We examined chromatin state maps of 23 relevant primary cell types and tissues. Chromatin states are defined as spatially coherent and biologically meaningful combinations of specific chromatin marks. These are computed by exploiting the correlation of such marks, including DNA methylation, chromatin accessibility, and several histone modifications^58,59.

pQTL analyses

We conducted plasma protein assays in 3,301 healthy blood donors from the INTERVAL study⁶⁰ who had all been genotyped on the Affymetrix Axiom UK Biobank genotyping array and imputed to a combined 1000Genomes + UK10K haplotype reference panel⁶¹. Proteins were assayed using the SomaLogic SomaScan platform, which uses high-specificity aptamer-binding to provide relative protein abundances. Proteins passing stringent QC (e.g. coefficient of variation<20%) were log transformed and age, sex, duration between venepuncture and sample processing and the first 3 principal components of genetic ancestry were regressed out. Residuals were then rank-inverse normalized before genomewide association testing using an additive model accounting for imputation uncertainty.

Enrichment analyses

Ingenuity pathway analyses

We used the Core Analysis' function in the Ingenuity Pathway Analysis (IPA) software (Ingenuity Systems, Redwood City) to identify canonical pathways enriched with one or more SNPs with a low P-value in the all ancestry meta-analysis.

Modified MAGENTA

Given the Metabochip comprises a select set of SNPs and lacks complete genomic coverage¹⁰, MAGENTA, which assumes random sampling of variants from across the genome, could not be directly implemented. Therefore a modified version of MAGENTA involving a hypergeometric test to account for the chip design was used to test for pathways that were enriched with CAD-associated variants¹¹. This approach requires defining two sets of variants; a null set of variants that are not associated with CAD and a set that are associated with CAD, referred to as the “associated set”. Multiple variants can map to the same gene and still be included in the test. SNPs in LD were pruned out of the association results such that r² < 0.2 for all pairs of SNPs (based on 1,000 Genomes Project data⁶²; Supplementary Table 6) prior to implementation of the modified MAGENTA. The null set was defined as the 1,000 remaining QT interval SNPs with the largest P-values (least evidence) for association with CAD. The associated set was defined as variants (after LD pruning) that showed evidence of association P < 1x10^-6. This approach was adopted to select the null and associated sets so as to limit the number of variants included in the hypergeometric cumulative mass function, as a large number of variants results in an intractable calculation for the binomial coefficients. The observed P-value from the hypergeometric test is compared to the P-values obtained from 10,000 random sets to compute an empirical enrichment P-value.

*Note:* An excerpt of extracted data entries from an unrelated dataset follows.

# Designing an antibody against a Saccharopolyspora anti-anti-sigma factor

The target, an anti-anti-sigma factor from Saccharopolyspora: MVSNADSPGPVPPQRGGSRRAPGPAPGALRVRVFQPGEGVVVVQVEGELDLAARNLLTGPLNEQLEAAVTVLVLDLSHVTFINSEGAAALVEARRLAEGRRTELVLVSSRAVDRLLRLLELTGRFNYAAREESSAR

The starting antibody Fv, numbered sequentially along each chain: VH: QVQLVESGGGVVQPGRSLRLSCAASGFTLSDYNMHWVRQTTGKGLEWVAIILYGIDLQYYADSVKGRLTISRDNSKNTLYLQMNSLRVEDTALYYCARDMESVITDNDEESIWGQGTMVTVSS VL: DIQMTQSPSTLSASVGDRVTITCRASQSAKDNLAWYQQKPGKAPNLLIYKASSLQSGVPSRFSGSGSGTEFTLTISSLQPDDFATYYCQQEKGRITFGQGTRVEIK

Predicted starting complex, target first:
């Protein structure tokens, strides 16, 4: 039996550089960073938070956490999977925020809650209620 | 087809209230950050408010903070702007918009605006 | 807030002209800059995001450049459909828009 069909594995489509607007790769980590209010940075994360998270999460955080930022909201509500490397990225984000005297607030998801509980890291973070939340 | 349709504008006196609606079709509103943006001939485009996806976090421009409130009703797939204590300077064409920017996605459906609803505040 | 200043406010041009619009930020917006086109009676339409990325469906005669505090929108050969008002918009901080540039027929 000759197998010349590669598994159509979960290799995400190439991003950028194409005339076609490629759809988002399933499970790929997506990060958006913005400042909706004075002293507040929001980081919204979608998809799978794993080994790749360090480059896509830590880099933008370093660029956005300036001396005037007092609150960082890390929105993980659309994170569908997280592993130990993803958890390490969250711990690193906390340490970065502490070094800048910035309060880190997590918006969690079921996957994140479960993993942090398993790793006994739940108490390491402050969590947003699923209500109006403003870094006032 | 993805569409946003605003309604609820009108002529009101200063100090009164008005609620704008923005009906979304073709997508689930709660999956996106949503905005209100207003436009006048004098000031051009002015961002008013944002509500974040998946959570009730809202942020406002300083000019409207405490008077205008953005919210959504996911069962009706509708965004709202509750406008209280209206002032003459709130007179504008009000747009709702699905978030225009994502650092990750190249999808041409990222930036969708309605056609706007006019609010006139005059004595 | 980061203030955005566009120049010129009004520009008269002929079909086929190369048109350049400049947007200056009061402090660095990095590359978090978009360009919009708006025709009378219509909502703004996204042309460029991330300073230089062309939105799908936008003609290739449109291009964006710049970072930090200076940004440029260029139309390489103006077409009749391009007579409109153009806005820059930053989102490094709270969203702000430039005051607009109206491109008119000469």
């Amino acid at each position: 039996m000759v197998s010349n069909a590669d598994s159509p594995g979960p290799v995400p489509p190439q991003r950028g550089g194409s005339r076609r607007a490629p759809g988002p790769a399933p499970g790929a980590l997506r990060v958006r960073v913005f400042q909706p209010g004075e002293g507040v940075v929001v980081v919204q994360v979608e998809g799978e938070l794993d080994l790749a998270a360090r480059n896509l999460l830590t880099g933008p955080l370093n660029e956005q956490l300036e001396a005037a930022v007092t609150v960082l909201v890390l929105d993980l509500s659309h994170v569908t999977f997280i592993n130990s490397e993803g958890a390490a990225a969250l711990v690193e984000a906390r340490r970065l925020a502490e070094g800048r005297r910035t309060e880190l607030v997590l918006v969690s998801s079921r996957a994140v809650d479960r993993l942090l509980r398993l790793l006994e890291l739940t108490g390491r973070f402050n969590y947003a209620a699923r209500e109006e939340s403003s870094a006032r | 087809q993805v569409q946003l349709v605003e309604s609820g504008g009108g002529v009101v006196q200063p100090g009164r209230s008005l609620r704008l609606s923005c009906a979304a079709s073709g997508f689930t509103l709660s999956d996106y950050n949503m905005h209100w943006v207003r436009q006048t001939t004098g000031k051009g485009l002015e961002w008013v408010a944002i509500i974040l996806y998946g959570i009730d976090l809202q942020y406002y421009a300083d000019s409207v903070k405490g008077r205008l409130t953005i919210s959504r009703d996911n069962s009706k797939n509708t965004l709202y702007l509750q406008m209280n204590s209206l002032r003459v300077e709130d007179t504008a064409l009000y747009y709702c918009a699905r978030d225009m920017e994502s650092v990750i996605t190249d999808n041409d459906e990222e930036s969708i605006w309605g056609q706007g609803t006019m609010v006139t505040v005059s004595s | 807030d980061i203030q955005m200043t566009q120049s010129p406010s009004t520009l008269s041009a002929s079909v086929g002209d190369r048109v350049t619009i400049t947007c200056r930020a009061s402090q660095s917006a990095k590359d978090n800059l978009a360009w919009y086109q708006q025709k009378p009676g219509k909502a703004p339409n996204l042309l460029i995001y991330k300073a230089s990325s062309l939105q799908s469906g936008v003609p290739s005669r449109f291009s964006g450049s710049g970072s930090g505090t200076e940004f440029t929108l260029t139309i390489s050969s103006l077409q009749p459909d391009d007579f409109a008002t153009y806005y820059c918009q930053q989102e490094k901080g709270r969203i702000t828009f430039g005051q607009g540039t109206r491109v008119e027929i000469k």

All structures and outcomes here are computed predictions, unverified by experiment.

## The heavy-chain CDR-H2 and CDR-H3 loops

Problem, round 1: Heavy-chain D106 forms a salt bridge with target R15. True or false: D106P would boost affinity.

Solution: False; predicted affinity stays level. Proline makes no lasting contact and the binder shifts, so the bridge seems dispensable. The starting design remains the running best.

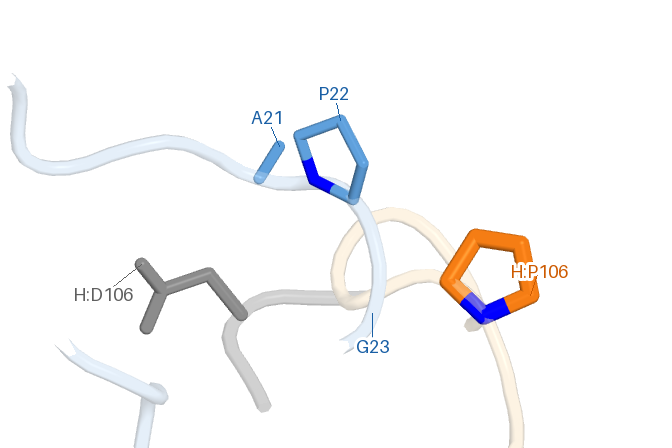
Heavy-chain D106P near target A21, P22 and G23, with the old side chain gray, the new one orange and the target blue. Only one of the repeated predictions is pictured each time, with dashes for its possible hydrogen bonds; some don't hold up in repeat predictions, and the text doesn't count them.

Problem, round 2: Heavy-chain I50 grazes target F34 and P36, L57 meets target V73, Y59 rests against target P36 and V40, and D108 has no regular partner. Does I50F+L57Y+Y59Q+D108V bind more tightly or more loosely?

Haploreg: H3K27ac-based tissue enrichment analysis

The associated set as defined for MAGENTA was used for Haploreg analyses and compared to a background set of 12,000 SNPs previously associated with any trait at P<1x10^-5 (taken from sources such as NHGRI-EBI GWAS catalogue). Using data from HaploReg¹⁵ we counted the number of SNPs with an H3K27ac annotation, or in high LD (r² > 0.8 from the SNiPA⁶³ EUR 1000 Genomes maps) with a SNP with an H3K27ac annotation. The significance of the enrichment in H3K27ac marks from a particular tissue was determined by comparing the fraction of associated SNPs with that mark, to the fraction of background SNPs with that same mark. A hypergeometric test was used to assign a P-value to the enrichment.

Data availability

The full set of results data from the trans-ancestry meta-analysis and the EUR meta-analysis from this report is available through www.phenoscanner.medschl.cam.ac.uk upon publication.